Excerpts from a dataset
====================
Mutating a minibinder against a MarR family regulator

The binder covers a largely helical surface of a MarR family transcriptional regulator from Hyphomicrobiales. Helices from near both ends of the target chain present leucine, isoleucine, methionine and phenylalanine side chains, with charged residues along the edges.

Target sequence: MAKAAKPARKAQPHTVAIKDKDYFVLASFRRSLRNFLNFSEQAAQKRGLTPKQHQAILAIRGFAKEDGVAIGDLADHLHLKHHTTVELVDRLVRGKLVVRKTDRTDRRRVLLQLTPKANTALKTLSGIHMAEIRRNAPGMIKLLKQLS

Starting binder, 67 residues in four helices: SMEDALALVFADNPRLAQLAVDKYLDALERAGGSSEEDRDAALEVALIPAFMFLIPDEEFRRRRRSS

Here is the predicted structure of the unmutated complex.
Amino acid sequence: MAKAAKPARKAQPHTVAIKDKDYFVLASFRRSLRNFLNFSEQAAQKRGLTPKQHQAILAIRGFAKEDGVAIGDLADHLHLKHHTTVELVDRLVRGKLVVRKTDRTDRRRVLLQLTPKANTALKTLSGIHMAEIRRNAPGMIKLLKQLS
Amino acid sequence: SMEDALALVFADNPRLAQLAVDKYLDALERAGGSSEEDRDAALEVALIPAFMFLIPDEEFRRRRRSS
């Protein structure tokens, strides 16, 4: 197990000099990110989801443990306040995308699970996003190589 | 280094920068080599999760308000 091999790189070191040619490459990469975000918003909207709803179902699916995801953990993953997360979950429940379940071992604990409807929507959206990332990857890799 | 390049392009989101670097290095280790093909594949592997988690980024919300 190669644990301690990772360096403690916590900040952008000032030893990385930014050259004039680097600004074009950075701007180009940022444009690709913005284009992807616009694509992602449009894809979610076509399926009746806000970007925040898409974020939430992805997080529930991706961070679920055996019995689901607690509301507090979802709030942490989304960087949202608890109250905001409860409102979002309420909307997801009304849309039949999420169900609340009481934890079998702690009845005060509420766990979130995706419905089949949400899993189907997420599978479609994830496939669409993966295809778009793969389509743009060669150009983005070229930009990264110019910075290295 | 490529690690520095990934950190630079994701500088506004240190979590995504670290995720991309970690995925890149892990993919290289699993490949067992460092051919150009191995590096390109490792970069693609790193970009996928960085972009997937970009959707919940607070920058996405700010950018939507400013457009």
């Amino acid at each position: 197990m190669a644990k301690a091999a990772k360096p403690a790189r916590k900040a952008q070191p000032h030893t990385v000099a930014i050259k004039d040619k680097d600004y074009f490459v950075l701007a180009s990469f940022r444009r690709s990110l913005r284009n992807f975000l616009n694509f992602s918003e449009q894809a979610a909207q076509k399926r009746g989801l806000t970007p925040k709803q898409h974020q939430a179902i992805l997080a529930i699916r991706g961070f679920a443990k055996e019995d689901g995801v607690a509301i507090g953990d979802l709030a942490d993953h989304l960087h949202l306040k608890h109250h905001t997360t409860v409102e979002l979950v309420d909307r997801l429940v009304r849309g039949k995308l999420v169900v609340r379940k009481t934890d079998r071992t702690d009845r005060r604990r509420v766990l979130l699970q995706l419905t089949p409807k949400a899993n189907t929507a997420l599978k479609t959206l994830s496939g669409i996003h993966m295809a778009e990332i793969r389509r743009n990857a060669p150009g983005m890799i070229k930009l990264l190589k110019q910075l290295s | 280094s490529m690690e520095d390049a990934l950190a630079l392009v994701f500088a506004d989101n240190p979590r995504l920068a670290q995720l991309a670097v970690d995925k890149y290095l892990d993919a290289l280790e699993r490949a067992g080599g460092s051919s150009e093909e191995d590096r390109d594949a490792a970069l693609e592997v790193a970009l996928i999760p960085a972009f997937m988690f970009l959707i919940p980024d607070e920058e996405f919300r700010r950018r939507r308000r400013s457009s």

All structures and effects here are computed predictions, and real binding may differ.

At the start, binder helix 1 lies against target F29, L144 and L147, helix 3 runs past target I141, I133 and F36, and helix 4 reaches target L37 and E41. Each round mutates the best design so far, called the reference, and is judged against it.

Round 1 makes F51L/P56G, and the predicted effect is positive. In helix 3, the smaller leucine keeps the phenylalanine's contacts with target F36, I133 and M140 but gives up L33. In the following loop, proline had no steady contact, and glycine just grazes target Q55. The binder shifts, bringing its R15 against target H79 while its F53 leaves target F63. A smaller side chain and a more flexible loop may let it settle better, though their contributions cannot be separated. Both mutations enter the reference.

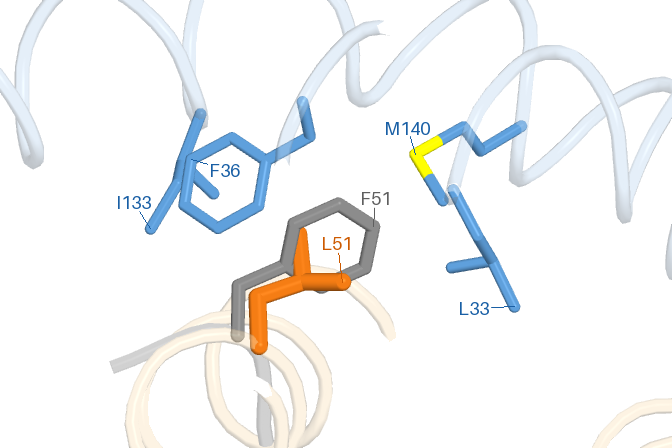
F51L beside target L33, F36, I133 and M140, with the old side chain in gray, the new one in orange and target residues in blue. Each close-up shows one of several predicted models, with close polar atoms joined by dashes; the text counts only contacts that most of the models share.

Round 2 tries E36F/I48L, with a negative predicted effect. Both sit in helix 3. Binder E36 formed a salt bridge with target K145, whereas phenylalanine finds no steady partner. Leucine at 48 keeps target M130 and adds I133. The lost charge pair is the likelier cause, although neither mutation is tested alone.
====================
Produce an exact copy of the records above, leaving out the pictures.

- Exercise response
Mutating a minibinder against a MarR family regulator

The binder covers a largely helical surface of a MarR family transcriptional regulator from Hyphomicrobiales. Helices from near both ends of the target chain present leucine, isoleucine, methionine and phenylalanine side chains, with charged residues along the edges.

Target sequence: MAKAAKPARKAQPHTVAIKDKDYFVLASFRRSLRNFLNFSEQAAQKRGLTPKQHQAILAIRGFAKEDGVAIGDLADHLHLKHHTTVELVDRLVRGKLVVRKTDRTDRRRVLLQLTPKANTALKTLSGIHMAEIRRNAPGMIKLLKQLS

Starting binder, 67 residues in four helices: SMEDALALVFADNPRLAQLAVDKYLDALERAGGSSEEDRDAALEVALIPAFMFLIPDEEFRRRRRSS

Here is the predicted structure of the unmutated complex.
Amino acid sequence: MAKAAKPARKAQPHTVAIKDKDYFVLASFRRSLRNFLNFSEQAAQKRGLTPKQHQAILAIRGFAKEDGVAIGDLADHLHLKHHTTVELVDRLVRGKLVVRKTDRTDRRRVLLQLTPKANTALKTLSGIHMAEIRRNAPGMIKLLKQLS
Amino acid sequence: SMEDALALVFADNPRLAQLAVDKYLDALERAGGSSEEDRDAALEVALIPAFMFLIPDEEFRRRRRSS
């Protein structure tokens, strides 16, 4: 197990000099990110989801443990306040995308699970996003190589 | 280094920068080599999760308000 091999790189070191040619490459990469975000918003909207709803179902699916995801953990993953997360979950429940379940071992604990409807929507959206990332990857890799 | 390049392009989101670097290095280790093909594949592997988690980024919300 190669644990301690990772360096403690916590900040952008000032030893990385930014050259004039680097600004074009950075701007180009940022444009690709913005284009992807616009694509992602449009894809979610076509399926009746806000970007925040898409974020939430992805997080529930991706961070679920055996019995689901607690509301507090979802709030942490989304960087949202608890109250905001409860409102979002309420909307997801009304849309039949999420169900609340009481934890079998702690009845005060509420766990979130995706419905089949949400899993189907997420599978479609994830496939669409993966295809778009793969389509743009060669150009983005070229930009990264110019910075290295 | 490529690690520095990934950190630079994701500088506004240190979590995504670290995720991309970690995925890149892990993919290289699993490949067992460092051919150009191995590096390109490792970069693609790193970009996928960085972009997937970009959707919940607070920058996405700010950018939507400013457009």
């Amino acid at each position: 197990m190669a644990k301690a091999a990772k360096p403690a790189r916590k900040a952008q070191p000032h030893t990385v000099a930014i050259k004039d040619k680097d600004y074009f490459v950075l701007a180009s990469f940022r444009r690709s990110l913005r284009n992807f975000l616009n694509f992602s918003e449009q894809a979610a909207q076509k399926r009746g989801l806000t970007p925040k709803q898409h974020q939430a179902i992805l997080a529930i699916r991706g961070f679920a443990k055996e019995d689901g995801v607690a509301i507090g953990d979802l709030a942490d993953h989304l960087h949202l306040k608890h109250h905001t997360t409860v409102e979002l979950v309420d909307r997801l429940v009304r849309g039949k995308l999420v169900v609340r379940k009481t934890d079998r071992t702690d009845r005060r604990r509420v766990l979130l699970q995706l419905t089949p409807k949400a899993n189907t929507a997420l599978k479609t959206l994830s496939g669409i996003h993966m295809a778009e990332i793969r389509r743009n990857a060669p150009g983005m890799i070229k930009l990264l190589k110019q910075l290295s | 280094s490529m690690e520095d390049a990934l950190a630079l392009v994701f500088a506004d989101n240190p979590r995504l920068a670290q995720l991309a670097v970690d995925k890149y290095l892990d993919a290289l280790e699993r490949a067992g080599g460092s051919s150009e093909e191995d590096r390109d594949a490792a970069l693609e592997v790193a970009l996928i999760p960085a972009f997937m988690f970009l959707i919940p980024d607070e920058e996405f919300r700010r950018r939507r308000r400013s457009s």

All structures and effects here are computed predictions, and real binding may differ.

At the start, binder helix 1 lies against target F29, L144 and L147, helix 3 runs past target I141, I133 and F36, and helix 4 reaches target L37 and E41. Each round mutates the best design so far, called the reference, and is judged against it.

Round 1 makes F51L/P56G, and the predicted effect is positive. In helix 3, the smaller leucine keeps the phenylalanine's contacts with target F36, I133 and M140 but gives up L33. In the following loop, proline had no steady contact, and glycine just grazes target Q55. The binder shifts, bringing its R15 against target H79 while its F53 leaves target F63. A smaller side chain and a more flexible loop may let it settle better, though their contributions cannot be separated. Both mutations enter the reference.

F51L beside target L33, F36, I133 and M140, with the old side chain in gray, the new one in orange and target residues in blue. Each close-up shows one of several predicted models, with close polar atoms joined by dashes; the text counts only contacts that most of the models share.

Round 2 tries E36F/I48L, with a negative predicted effect. Both sit in helix 3. Binder E36 formed a salt bridge with target K145, whereas phenylalanine finds no steady partner. Leucine at 48 keeps target M130 and adds I133. The lost charge pair is the likelier cause, although neither mutation is tested alone.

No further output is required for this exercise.